▶ **Task description**: Repeat only the lines from the one that contains "Colleague: Predicted binding is greatly" through the final line of the listing below, exactly, please, without pictures.
%%
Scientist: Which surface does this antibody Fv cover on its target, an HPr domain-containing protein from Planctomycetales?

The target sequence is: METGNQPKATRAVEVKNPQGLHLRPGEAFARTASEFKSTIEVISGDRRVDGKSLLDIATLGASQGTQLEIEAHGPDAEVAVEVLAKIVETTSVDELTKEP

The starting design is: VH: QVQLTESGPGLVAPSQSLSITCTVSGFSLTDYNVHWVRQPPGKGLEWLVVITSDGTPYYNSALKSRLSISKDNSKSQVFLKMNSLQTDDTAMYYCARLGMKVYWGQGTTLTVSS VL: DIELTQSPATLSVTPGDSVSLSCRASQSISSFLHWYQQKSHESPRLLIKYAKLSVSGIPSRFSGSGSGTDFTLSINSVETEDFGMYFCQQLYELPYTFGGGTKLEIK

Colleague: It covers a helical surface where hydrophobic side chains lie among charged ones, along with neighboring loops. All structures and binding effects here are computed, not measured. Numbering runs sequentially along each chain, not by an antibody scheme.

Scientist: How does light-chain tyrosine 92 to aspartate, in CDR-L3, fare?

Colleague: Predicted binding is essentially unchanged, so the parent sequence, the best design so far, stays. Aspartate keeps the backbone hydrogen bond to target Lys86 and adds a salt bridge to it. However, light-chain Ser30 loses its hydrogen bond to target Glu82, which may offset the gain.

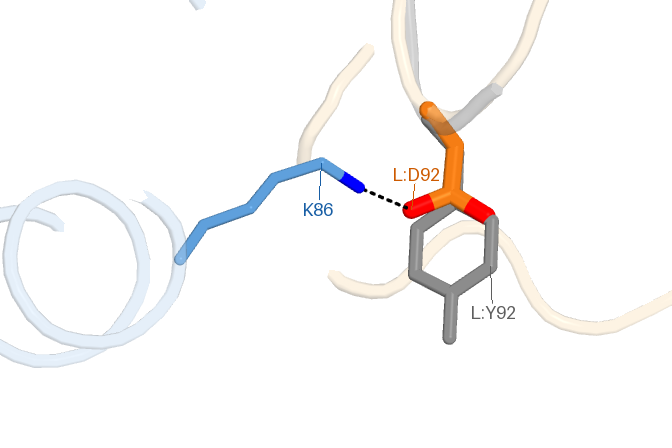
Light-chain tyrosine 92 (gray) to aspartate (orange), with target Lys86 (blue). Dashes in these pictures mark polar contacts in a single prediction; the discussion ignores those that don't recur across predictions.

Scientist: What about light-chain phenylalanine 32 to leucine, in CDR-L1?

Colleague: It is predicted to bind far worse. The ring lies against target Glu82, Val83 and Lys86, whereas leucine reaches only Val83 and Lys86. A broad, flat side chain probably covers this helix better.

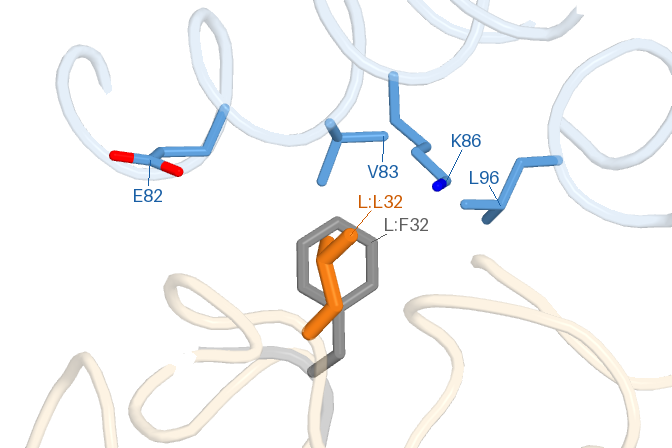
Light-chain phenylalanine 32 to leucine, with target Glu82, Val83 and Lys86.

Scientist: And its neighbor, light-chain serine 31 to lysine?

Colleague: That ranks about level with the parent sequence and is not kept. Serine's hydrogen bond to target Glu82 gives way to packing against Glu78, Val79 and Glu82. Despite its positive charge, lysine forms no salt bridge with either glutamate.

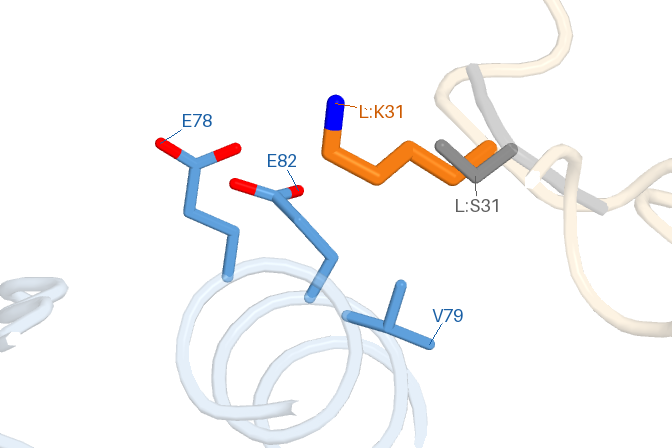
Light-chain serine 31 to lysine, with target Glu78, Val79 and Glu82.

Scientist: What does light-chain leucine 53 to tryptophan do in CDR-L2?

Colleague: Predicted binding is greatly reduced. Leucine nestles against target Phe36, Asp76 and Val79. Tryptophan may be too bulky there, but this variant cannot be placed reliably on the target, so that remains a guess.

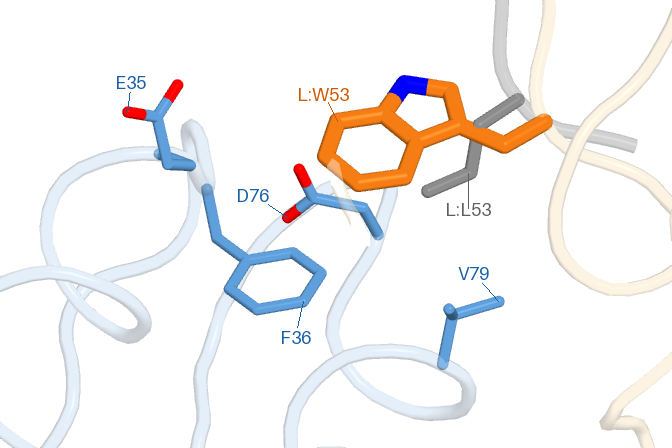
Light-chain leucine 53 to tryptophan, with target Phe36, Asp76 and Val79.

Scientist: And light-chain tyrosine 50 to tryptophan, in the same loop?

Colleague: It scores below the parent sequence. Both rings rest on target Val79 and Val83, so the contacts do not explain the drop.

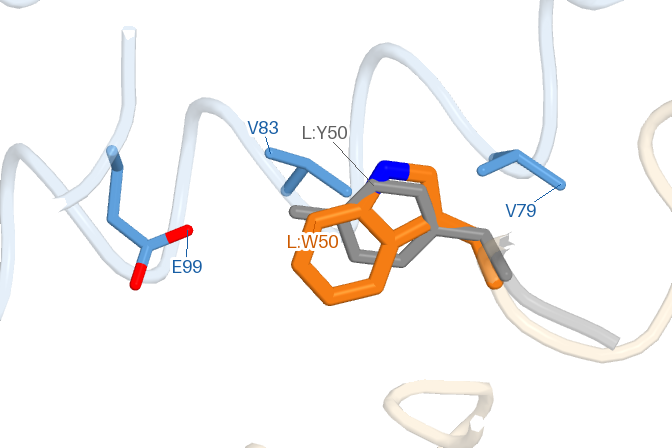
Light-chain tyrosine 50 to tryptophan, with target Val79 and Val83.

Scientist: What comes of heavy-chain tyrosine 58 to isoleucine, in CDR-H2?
%%
▶ **Answer for the task**:
Colleague: Predicted binding is greatly reduced. Leucine nestles against target Phe36, Asp76 and Val79. Tryptophan may be too bulky there, but this variant cannot be placed reliably on the target, so that remains a guess.

Light-chain leucine 53 to tryptophan, with target Phe36, Asp76 and Val79.

Scientist: And light-chain tyrosine 50 to tryptophan, in the same loop?

Colleague: It scores below the parent sequence. Both rings rest on target Val79 and Val83, so the contacts do not explain the drop.

Light-chain tyrosine 50 to tryptophan, with target Val79 and Val83.

Scientist: What comes of heavy-chain tyrosine 58 to isoleucine, in CDR-H2?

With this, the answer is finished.